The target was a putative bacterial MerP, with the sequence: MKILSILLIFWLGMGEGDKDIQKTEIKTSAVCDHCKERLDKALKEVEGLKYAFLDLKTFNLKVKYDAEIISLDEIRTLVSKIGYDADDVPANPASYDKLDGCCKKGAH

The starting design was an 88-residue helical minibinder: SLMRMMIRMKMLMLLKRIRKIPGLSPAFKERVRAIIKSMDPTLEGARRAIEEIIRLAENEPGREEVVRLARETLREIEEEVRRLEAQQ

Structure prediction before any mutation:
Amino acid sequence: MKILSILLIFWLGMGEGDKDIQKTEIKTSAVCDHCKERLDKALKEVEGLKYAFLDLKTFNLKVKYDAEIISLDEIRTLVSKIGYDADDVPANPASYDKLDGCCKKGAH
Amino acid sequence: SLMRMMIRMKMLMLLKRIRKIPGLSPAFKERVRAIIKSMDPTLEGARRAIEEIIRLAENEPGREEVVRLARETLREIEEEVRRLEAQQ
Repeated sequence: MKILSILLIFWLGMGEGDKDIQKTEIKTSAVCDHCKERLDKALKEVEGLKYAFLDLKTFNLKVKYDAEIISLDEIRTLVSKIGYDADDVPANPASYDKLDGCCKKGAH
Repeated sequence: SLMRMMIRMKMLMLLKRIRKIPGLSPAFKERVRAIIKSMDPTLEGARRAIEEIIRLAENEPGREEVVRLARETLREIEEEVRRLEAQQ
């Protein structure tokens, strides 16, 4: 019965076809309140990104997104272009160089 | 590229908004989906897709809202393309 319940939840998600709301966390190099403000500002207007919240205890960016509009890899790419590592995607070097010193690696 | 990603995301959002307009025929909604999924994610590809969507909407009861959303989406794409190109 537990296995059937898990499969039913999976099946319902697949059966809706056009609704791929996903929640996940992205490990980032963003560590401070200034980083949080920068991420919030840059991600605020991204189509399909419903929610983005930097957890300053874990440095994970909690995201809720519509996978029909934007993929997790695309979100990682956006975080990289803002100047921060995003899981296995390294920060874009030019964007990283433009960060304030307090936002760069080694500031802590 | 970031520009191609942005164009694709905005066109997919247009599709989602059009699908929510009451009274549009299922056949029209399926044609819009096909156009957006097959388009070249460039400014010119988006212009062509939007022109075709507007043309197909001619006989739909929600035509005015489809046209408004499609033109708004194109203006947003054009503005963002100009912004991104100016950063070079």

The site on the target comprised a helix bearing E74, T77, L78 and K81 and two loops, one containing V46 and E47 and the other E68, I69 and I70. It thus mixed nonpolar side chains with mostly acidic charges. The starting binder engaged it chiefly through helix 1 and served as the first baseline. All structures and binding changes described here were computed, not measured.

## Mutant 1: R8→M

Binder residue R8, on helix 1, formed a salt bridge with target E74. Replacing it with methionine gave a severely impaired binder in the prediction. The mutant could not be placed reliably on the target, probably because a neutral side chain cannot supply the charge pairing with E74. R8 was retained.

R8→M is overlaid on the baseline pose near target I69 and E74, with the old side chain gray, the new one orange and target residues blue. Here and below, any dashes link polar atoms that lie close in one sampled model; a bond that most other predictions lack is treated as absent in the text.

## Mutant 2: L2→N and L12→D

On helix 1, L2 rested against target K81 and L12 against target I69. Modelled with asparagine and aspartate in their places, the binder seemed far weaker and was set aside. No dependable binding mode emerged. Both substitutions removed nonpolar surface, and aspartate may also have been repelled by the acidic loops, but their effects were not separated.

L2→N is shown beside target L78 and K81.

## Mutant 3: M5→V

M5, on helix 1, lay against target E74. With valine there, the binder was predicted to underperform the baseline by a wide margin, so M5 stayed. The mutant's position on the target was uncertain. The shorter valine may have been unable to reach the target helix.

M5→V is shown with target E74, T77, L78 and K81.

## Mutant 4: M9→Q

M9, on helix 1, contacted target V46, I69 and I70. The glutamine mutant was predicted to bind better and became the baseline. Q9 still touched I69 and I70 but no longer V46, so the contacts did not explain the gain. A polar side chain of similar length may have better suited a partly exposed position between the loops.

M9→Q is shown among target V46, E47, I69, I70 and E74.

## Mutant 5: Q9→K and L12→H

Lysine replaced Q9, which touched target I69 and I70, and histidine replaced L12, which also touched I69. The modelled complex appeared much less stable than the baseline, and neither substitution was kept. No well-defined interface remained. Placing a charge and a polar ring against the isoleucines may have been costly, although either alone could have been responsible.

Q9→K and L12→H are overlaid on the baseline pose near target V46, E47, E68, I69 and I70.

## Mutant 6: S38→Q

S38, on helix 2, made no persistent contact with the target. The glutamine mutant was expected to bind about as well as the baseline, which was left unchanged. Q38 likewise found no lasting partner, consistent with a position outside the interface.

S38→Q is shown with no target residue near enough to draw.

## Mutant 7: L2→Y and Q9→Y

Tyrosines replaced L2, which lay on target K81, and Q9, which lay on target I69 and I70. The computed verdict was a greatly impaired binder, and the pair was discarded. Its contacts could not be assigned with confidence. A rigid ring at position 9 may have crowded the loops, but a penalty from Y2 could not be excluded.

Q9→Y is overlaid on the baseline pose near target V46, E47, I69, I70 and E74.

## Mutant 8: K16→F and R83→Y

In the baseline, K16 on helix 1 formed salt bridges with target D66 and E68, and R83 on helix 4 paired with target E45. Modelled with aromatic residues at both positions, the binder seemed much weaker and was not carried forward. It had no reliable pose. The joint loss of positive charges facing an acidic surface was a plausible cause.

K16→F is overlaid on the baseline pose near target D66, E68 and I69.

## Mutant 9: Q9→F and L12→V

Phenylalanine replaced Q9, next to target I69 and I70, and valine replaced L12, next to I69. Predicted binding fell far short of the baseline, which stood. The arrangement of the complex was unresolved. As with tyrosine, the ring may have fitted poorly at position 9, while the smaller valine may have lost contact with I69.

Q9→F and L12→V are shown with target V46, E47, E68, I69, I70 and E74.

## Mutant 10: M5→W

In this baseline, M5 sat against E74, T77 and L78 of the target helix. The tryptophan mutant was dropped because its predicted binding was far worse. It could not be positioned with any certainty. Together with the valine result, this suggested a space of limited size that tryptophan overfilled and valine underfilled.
________________________________________
#### WHAT YOU NEED TO DO:
When a line in the records above contains the word "seemed", copy it.

#### THE COMPLETED TASK:
On helix 1, L2 rested against target K81 and L12 against target I69. Modelled with asparagine and aspartate in their places, the binder seemed far weaker and was set aside. No dependable binding mode emerged. Both substitutions removed nonpolar surface, and aspartate may also have been repelled by the acidic loops, but their effects were not separated.
In the baseline, K16 on helix 1 formed salt bridges with target D66 and E68, and R83 on helix 4 paired with target E45. Modelled with aromatic residues at both positions, the binder seemed much weaker and was not carried forward. It had no reliable pose. The joint loss of positive charges facing an acidic surface was a plausible cause.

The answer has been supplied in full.